Each week we send staff photographer Jonathan Boncek out into the field to capture, well, everything from hobo clowns to man-babies, and he never lets us down, snagging amazing shots every time. But let's be honest, if you've read Dish or any of our cuisine reviews, you know Boncek's talents really come into sharp focus when he's got his eye on the plate. He's one hell of a food photographer and, incidentally, a great cook. Plus, thanks to all those assignments, Boncek probably tastes more food from restaurants in town than anyone on our staff. So we decided to give him a spot to write about what he's seeing in the local F&B scene and what has him excited. Without further ado, we give you Boncek's inaugural column, "Leftovers." —Kinsey Gidick
I consider myself a pretty good cook. I spent six years in the back of the house at various restaurants. That said, none of those restaurants would qualify as haute cuisine. The majority of the kitchens I worked in consisted of a flat top or pizza oven. So when I say I'm a pretty good cook, my education stems from culinary lessons developed from mishaps and or drunken/impaired experimentation on said flat top.
Fast forward to 2007 in Northern California. I relocated to Lake Tahoe to live the ski bum lifestyle with my girlfriend (now wife) and, luckily, both of us had F&B experience to facilitate the move and to surpass the bum description. There, we were exposed to food and wine quality beyond what we'd ever had before. Before this venture out West, I had no idea what an heirloom tomato was. I hadn’t been exposed to techniques such as sous vide, confit, butter poaching, even a proper vinaigrette.
I explain this brief history to give reference that I am no slouch in the kitchen. I also pick up tidbits from chefs when I visit their restaurants for photo shoots. Successful or not, I love to attempt these techniques and learn. I am fortunate to be exposed to the variety of plates around the city every week via shooting for City Paper
. And more times than not, it's dishes that have a softer touch that I find most impressive.
Enter the caramelized onion: This seemingly simple preparation has been my nemesis since I could heat a skillet. Sure, it seems like a nice addition or condiment to add some pizazz to a burger or a savory texture to a pizza. But have you ever tried to caramelize your own onions at home? From the finesse of the heat, to the patience of the process, I muck these bad boys up at a 90 percent failure rate.
Recently, I learned that it's only with a skilled hand that one can successfully execute the caramelization.
Full disclosure, I had not eaten at Ted’s Butcherblock prior to shooting this latest issue of the Dish dining guide. In my ignorance, I assumed it was another sandwich shop selling $12 stackers and high-end meat that would be suitable only for Christmas feast budgets. I was delighted to find myself wrong.

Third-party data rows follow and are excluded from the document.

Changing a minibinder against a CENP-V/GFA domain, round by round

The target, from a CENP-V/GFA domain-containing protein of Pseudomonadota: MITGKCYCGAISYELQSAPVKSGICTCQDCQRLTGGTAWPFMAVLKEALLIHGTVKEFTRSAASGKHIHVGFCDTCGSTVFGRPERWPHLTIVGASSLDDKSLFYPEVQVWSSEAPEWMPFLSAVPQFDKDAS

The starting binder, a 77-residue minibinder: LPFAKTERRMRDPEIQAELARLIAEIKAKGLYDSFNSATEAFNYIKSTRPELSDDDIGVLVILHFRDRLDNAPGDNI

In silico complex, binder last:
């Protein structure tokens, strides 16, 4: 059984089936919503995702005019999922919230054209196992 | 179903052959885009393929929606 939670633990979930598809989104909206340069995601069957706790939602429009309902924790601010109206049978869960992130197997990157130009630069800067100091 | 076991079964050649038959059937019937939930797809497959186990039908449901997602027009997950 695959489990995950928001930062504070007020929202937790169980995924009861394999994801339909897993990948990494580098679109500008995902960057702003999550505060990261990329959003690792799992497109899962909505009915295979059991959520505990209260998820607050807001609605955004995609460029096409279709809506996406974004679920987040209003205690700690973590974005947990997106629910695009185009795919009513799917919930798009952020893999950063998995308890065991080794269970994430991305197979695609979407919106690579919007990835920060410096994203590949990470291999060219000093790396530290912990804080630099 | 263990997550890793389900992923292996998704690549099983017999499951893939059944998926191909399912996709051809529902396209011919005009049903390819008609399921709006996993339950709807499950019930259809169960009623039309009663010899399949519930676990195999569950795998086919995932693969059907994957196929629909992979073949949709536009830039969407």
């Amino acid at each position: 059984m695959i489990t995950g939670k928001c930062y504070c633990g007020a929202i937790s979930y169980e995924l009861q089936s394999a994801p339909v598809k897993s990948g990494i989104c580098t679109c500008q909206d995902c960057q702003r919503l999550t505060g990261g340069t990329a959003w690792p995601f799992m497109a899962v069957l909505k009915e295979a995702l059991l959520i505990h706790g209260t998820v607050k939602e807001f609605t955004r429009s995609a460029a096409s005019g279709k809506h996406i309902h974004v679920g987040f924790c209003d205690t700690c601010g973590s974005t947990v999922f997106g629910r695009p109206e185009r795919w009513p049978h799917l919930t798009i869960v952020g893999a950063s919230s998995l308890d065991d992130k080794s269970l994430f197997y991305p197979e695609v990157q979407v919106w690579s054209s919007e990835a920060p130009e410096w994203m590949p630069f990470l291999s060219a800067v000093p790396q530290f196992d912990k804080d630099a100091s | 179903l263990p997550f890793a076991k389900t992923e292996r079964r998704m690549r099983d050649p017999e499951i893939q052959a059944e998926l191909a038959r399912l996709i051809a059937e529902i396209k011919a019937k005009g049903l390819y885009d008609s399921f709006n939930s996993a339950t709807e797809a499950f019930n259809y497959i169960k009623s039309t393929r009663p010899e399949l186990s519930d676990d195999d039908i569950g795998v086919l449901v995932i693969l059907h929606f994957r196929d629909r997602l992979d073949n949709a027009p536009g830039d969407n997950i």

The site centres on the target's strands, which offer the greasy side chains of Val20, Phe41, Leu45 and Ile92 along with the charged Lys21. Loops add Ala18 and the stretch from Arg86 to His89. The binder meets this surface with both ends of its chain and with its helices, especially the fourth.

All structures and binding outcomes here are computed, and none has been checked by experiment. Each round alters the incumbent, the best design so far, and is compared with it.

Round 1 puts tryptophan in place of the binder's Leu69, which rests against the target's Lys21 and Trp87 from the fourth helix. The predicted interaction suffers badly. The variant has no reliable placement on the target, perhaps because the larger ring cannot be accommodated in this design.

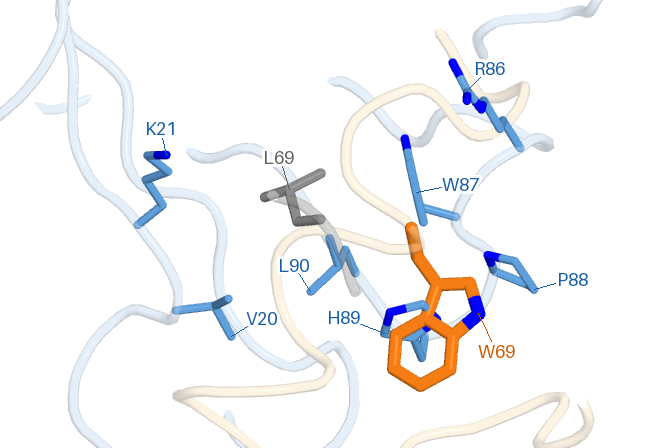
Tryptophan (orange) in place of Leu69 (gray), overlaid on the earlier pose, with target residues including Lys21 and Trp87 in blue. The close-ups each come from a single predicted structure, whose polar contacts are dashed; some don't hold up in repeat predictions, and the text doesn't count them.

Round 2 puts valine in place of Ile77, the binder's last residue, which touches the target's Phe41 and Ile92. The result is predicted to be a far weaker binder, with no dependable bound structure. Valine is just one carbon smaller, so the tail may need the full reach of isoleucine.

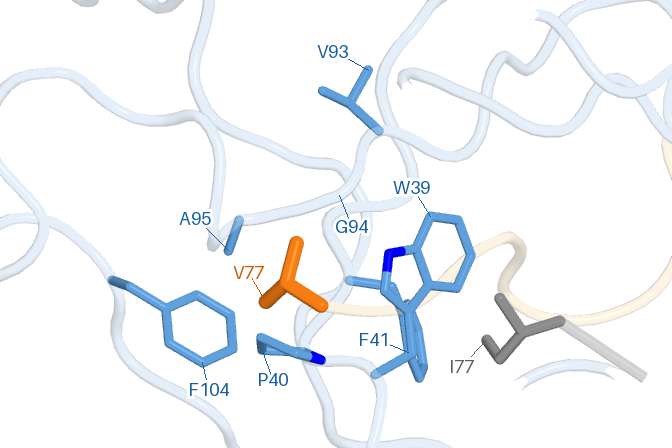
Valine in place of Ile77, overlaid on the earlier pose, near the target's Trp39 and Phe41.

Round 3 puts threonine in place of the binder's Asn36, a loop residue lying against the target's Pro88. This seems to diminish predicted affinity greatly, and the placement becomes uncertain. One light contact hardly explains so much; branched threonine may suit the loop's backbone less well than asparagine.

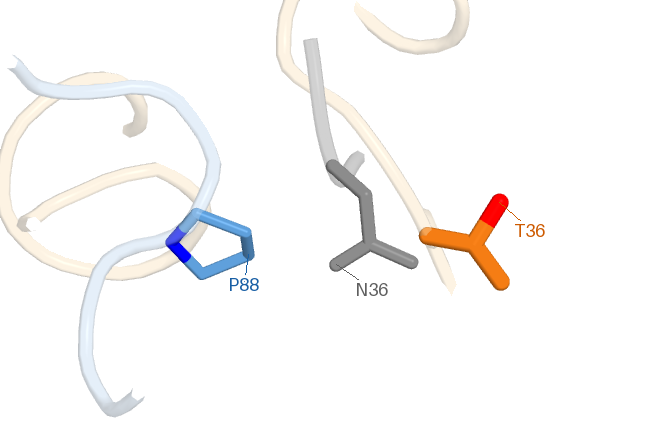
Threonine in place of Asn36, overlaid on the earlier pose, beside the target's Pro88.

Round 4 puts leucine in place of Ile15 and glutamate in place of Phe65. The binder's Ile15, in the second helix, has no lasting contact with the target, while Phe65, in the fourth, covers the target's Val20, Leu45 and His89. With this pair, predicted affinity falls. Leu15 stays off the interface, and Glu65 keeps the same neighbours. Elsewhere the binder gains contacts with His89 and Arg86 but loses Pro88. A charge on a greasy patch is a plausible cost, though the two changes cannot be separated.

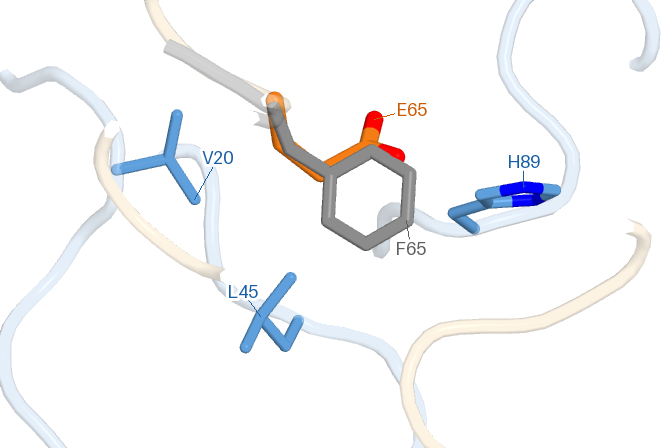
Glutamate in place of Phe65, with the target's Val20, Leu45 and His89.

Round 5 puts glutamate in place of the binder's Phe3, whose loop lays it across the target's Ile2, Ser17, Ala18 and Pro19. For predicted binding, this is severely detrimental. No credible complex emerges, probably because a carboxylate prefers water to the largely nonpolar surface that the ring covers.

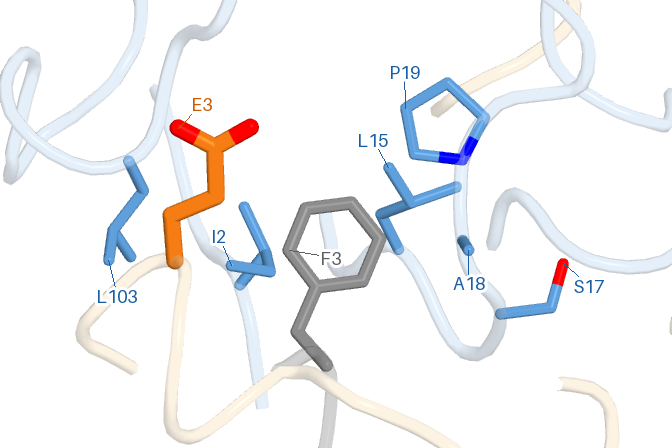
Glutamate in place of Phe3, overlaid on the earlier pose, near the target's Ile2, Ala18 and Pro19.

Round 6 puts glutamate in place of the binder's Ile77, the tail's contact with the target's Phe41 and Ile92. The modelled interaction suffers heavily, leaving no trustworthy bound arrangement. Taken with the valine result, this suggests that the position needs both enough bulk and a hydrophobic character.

My assignment was to shoot the wagyu beef panini with blue cheese aioli
for restaurant critic Vanessa Wolf's feature on aioli. I figured, blah blah blah, another panini. But let me say this, this was anything but a stereotypical beef bomb. The crew at Ted’s had a touch that impressed me enough to finish the sandwich on the car ride home. Even with a full belly!
From the sweet caramelization of the onions, to the subtle saltiness of the blue cheese aioli, this sandwich had balance. Ted created a seemingly typical combination and managed to elevate it into a subtle, rich delicacy.
It’s the people who understand this balance in the food and beverage world that I seek out — chefs who have moved away from the big portion plate value to the beautifully harmonious combinations of light touches and exceptional ingredients. And the best news, this discovery doesn’t just happen at places like FIG, where one would expect this kind of culinary mastery. These gems are all around us. In my opinion, this is a good thing, and one that makes Charleston special. So discover for yourself — uncover that hidden gem that is Ted’s Butcherblock’s $9.50 masterpiece.